That’s why I’ve emphasized the need to show an ROI earlier on. It’s how you can win over the CFO and the legal team.
Even if ROI is clear, the prospect might make the case for a lower price by comparing your cost to the cost of other solutions on the market, the cost of their current solution, or their budget. Be prepared to address any discrepancies here, and come with a discount or price cut option in your back pocket to sweeten the deal (more on that below).
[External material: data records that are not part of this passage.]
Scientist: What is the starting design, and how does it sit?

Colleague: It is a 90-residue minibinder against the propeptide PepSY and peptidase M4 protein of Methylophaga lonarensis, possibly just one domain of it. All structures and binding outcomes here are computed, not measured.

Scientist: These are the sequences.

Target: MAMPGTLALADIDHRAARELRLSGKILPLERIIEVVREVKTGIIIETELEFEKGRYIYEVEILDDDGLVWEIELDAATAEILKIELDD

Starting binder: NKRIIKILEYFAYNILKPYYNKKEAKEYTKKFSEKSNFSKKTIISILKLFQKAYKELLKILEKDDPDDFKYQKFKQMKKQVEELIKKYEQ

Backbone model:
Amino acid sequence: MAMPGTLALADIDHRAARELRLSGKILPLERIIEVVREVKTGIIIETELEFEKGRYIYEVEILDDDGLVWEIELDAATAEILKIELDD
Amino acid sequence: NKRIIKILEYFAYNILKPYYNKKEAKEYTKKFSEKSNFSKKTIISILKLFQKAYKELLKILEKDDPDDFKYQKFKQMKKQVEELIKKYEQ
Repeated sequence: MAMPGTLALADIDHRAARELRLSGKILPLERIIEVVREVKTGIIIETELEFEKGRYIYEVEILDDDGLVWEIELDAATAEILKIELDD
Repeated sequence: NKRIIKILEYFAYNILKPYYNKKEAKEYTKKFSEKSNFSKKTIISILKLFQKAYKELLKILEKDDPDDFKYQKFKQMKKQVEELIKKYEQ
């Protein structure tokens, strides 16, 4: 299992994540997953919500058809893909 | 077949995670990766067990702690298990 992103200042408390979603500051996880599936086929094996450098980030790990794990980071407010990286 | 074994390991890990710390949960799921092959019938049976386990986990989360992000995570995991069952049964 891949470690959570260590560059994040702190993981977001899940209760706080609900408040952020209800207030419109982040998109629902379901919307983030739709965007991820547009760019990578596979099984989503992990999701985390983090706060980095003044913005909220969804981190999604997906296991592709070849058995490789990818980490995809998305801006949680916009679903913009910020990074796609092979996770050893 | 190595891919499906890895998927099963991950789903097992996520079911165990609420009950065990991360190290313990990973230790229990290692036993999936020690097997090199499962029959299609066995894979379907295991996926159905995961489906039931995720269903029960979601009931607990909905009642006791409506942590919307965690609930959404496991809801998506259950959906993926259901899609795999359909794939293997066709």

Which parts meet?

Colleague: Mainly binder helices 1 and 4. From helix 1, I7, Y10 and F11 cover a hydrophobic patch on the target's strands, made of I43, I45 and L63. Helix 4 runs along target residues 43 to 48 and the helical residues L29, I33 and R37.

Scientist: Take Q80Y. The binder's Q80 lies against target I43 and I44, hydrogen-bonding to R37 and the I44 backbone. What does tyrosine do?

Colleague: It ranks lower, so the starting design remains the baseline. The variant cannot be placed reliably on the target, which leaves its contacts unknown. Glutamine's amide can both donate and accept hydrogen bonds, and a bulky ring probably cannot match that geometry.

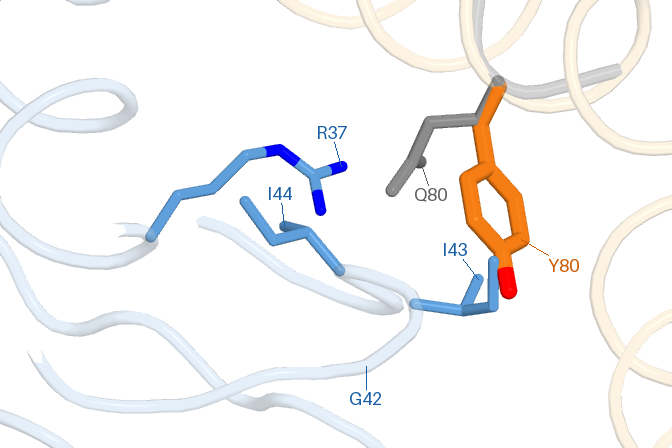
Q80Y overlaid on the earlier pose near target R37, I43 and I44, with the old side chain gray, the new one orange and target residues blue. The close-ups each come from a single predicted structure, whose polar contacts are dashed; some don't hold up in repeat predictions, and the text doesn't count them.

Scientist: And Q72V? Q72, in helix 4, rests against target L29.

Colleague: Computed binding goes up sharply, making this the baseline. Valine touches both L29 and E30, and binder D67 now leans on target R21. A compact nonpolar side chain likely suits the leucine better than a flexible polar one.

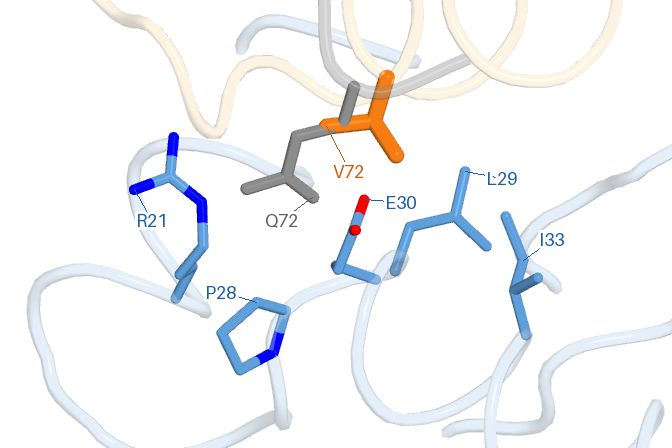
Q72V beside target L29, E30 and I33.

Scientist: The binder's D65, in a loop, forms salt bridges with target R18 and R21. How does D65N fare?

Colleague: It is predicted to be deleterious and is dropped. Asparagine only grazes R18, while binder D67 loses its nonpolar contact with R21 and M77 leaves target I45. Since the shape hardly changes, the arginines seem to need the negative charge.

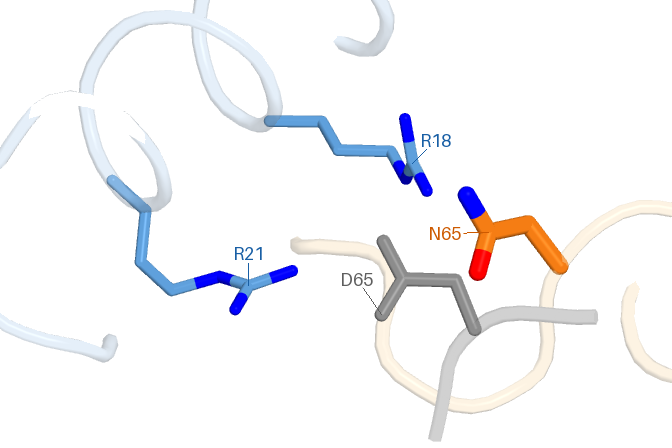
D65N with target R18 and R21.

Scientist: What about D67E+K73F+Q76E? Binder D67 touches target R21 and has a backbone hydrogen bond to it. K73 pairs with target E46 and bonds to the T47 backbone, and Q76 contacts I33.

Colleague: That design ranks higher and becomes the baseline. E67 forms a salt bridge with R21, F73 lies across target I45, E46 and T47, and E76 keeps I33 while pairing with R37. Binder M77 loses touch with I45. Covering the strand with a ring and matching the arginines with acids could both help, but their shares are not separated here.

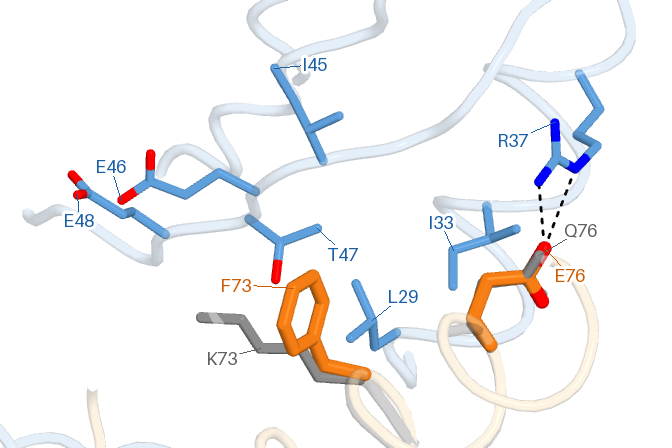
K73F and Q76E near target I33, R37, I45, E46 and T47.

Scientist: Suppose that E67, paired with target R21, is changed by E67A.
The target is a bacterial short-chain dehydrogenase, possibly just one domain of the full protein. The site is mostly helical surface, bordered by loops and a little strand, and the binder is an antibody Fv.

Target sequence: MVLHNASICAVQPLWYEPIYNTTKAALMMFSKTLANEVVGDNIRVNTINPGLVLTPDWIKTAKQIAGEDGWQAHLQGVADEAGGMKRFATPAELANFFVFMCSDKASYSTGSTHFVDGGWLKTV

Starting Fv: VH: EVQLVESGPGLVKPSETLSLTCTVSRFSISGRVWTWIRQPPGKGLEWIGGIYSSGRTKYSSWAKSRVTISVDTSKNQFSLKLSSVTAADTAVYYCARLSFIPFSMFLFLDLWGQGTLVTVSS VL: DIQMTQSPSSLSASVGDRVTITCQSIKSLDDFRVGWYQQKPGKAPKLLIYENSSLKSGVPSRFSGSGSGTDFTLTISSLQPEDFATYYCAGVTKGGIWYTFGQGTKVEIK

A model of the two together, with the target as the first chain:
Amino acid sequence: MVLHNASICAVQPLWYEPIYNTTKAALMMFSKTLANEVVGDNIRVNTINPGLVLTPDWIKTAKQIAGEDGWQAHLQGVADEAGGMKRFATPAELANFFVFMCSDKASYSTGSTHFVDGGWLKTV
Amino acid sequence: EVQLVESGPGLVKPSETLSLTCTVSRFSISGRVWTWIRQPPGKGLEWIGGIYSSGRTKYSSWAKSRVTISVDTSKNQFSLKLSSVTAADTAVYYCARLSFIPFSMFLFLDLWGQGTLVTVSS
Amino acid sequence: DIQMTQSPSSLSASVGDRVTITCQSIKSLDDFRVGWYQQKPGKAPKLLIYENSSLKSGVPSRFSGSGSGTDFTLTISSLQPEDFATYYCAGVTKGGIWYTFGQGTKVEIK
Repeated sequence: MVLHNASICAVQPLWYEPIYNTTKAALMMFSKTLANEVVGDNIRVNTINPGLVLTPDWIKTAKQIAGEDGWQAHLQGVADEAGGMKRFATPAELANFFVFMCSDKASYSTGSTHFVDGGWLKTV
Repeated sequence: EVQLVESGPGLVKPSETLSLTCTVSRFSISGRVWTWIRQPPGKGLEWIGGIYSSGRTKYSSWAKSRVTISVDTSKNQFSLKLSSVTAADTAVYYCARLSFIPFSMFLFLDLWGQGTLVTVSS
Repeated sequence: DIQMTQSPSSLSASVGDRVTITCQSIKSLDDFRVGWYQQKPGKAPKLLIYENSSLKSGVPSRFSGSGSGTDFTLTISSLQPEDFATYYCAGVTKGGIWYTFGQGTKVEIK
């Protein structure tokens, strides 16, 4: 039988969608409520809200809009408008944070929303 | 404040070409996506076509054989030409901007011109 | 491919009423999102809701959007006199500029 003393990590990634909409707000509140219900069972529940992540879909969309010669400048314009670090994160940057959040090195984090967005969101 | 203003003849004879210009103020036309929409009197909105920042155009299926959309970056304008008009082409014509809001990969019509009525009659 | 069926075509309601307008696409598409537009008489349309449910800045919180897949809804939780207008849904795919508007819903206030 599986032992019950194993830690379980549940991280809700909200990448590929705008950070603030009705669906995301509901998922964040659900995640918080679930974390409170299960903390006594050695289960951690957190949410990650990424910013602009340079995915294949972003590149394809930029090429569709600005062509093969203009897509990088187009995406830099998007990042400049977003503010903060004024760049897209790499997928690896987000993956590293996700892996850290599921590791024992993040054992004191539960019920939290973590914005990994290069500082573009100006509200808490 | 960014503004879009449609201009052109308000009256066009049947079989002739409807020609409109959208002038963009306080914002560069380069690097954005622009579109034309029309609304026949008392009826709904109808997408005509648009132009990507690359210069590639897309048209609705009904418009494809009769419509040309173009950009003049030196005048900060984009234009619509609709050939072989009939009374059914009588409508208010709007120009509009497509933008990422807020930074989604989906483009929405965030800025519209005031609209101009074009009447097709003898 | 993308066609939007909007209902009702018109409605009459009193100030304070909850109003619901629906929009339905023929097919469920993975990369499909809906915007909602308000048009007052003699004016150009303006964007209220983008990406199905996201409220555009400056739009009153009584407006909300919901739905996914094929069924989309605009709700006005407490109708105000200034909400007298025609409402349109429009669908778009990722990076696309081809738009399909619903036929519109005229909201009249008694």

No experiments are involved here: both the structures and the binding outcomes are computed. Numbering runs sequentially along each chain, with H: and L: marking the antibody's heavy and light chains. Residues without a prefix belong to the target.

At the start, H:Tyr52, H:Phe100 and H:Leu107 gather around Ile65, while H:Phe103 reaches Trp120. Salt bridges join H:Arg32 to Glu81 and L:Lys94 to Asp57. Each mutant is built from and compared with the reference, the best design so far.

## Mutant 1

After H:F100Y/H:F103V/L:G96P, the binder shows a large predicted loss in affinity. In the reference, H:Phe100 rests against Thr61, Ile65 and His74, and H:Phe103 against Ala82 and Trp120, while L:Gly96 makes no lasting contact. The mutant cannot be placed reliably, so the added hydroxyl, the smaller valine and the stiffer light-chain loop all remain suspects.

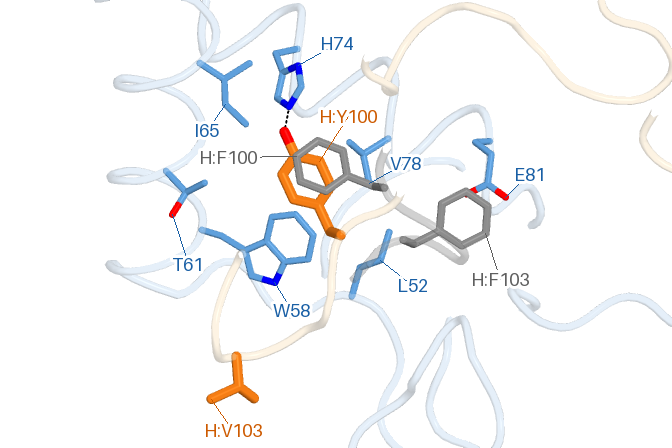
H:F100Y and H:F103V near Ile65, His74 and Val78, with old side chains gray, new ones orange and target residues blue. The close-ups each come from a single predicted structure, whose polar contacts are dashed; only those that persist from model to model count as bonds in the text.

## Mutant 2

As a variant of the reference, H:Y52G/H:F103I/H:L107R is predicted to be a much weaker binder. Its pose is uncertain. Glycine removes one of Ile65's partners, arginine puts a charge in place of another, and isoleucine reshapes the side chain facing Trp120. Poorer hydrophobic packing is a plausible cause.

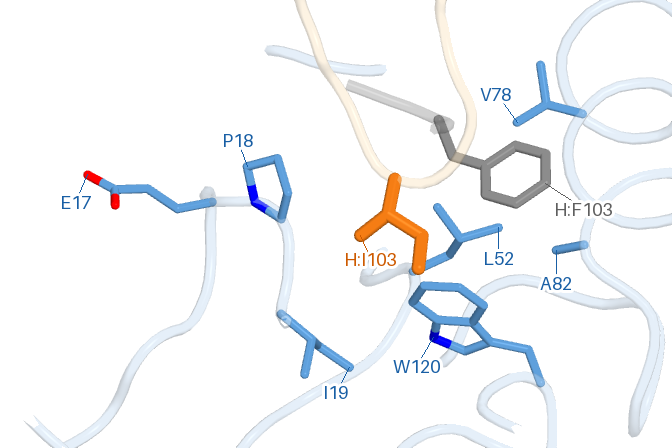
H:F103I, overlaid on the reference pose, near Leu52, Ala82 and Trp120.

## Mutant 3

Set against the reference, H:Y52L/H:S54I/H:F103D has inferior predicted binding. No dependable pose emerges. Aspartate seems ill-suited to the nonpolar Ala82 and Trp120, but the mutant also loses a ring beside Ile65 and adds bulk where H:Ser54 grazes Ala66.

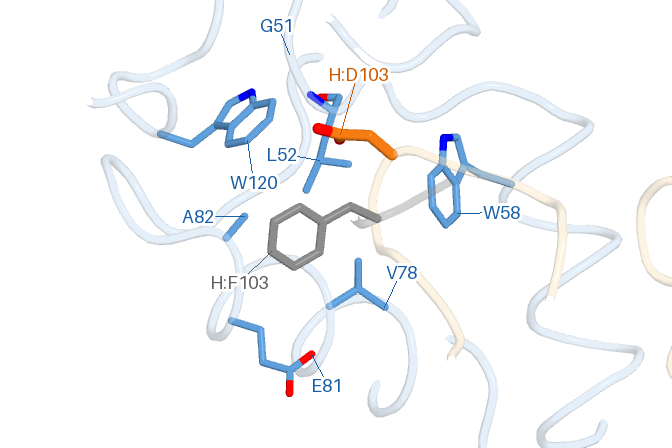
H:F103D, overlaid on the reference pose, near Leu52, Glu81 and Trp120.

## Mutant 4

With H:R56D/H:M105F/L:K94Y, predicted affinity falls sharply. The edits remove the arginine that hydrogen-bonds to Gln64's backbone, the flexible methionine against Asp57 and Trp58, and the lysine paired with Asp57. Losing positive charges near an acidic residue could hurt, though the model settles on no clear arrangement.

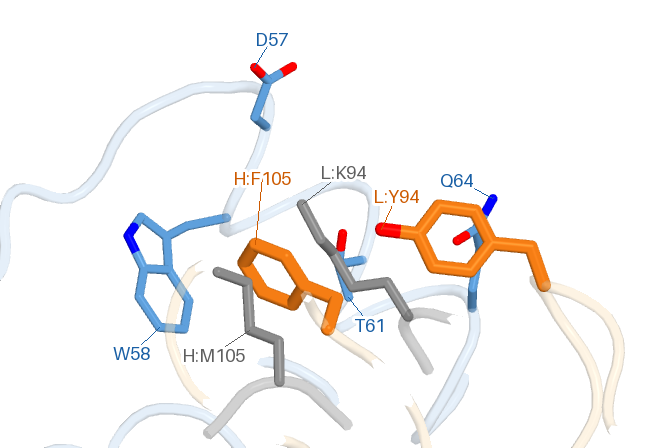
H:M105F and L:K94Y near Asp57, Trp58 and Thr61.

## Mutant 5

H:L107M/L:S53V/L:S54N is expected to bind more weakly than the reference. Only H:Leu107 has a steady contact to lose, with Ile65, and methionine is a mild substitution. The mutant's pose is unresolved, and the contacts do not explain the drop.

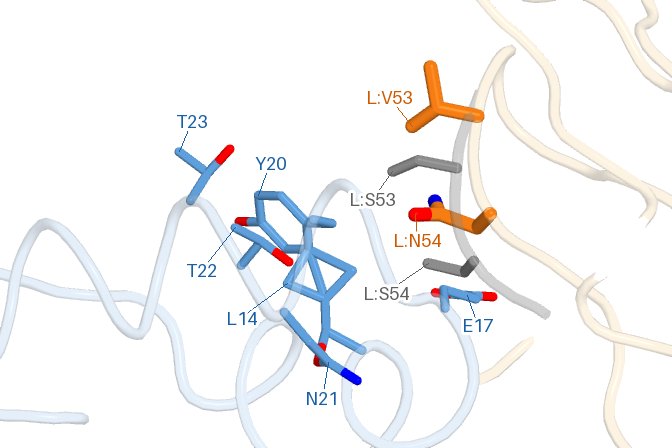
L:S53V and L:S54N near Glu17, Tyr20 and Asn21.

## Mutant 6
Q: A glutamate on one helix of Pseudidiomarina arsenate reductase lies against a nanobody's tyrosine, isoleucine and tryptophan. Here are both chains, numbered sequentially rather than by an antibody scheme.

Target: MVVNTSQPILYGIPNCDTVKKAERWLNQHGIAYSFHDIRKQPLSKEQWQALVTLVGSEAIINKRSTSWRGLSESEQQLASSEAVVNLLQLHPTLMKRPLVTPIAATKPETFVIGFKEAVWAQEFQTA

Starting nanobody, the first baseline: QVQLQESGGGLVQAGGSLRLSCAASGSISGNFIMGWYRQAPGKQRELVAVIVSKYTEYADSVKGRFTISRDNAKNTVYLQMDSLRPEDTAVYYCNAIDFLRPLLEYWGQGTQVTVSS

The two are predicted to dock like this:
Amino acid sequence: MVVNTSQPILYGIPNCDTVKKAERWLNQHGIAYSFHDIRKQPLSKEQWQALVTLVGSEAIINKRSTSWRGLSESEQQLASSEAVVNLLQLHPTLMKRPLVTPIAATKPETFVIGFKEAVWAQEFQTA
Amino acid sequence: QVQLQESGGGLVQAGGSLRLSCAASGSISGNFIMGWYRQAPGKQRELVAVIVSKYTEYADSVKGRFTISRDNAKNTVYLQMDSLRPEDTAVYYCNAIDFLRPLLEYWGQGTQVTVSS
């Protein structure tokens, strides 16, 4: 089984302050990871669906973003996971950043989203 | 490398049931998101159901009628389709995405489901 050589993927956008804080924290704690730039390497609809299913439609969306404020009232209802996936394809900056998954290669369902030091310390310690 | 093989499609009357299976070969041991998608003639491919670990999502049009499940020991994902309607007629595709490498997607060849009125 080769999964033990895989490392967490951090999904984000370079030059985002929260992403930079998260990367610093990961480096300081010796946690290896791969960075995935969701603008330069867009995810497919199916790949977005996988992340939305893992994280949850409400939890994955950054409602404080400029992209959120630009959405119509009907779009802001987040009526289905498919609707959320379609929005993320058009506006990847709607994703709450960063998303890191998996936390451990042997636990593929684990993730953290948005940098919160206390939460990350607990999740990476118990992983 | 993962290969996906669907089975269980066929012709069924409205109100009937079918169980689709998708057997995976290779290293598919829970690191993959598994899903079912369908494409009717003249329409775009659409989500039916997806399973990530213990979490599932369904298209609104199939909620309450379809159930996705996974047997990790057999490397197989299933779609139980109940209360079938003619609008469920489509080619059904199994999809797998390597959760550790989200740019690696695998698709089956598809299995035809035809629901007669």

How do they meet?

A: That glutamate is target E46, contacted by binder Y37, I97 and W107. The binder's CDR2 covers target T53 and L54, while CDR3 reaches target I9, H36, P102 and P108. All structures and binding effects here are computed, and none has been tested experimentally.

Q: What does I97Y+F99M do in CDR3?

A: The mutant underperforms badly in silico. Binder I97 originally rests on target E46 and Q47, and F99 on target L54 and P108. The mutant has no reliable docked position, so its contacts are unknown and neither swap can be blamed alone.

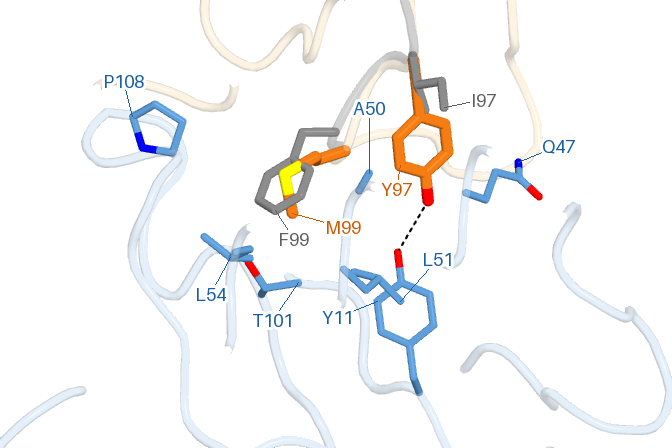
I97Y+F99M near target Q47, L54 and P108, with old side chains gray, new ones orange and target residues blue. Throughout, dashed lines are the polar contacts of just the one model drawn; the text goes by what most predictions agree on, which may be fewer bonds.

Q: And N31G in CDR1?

the deal or asking for unreasonable concessions, lean on stakeholders who are completely bought in to help expedite things on their end.
7. Close the deal
Many people say closing is the hardest part of the sales cycle, but it doesn’t have to be. If you’ve done everything else right – there’s a fit, you’re solving a problem, you can prove ROI, you have the right people engaged – closing the deal is the easiest part of the whole process. You really don’t have to close very hard if you’re helping the business.
But let’s say you’ve presented the deal paperwork, and the signature afghanistan phone number list line is still blank. There are a few closing techniques to seal the deal.
For example, there’s “The Take Away Close” where you suggest that your prospect may not qualify for your solution if circumstances change. This is reverse psychology and it works because people want what they can’t have. Then there’s the “Alternative Choice Close” where you offer two payment options (ex. a 60-month and a 36-month term) and ask them which one they prefer. This gives them two options for saying yes instead of an option for saying no. Finally, there’s “The Potential Cost Close” where you hammer on the cost of not buying your solution.
Sales cycle best practices
The good news is that you don’t reinvent the sales cycle wheel, because there are tried-and-true best practices you can follow. These include measuring and adapting to the data, using relationship-selling techniques, and always coming back to your sales plan. Let’s take a look.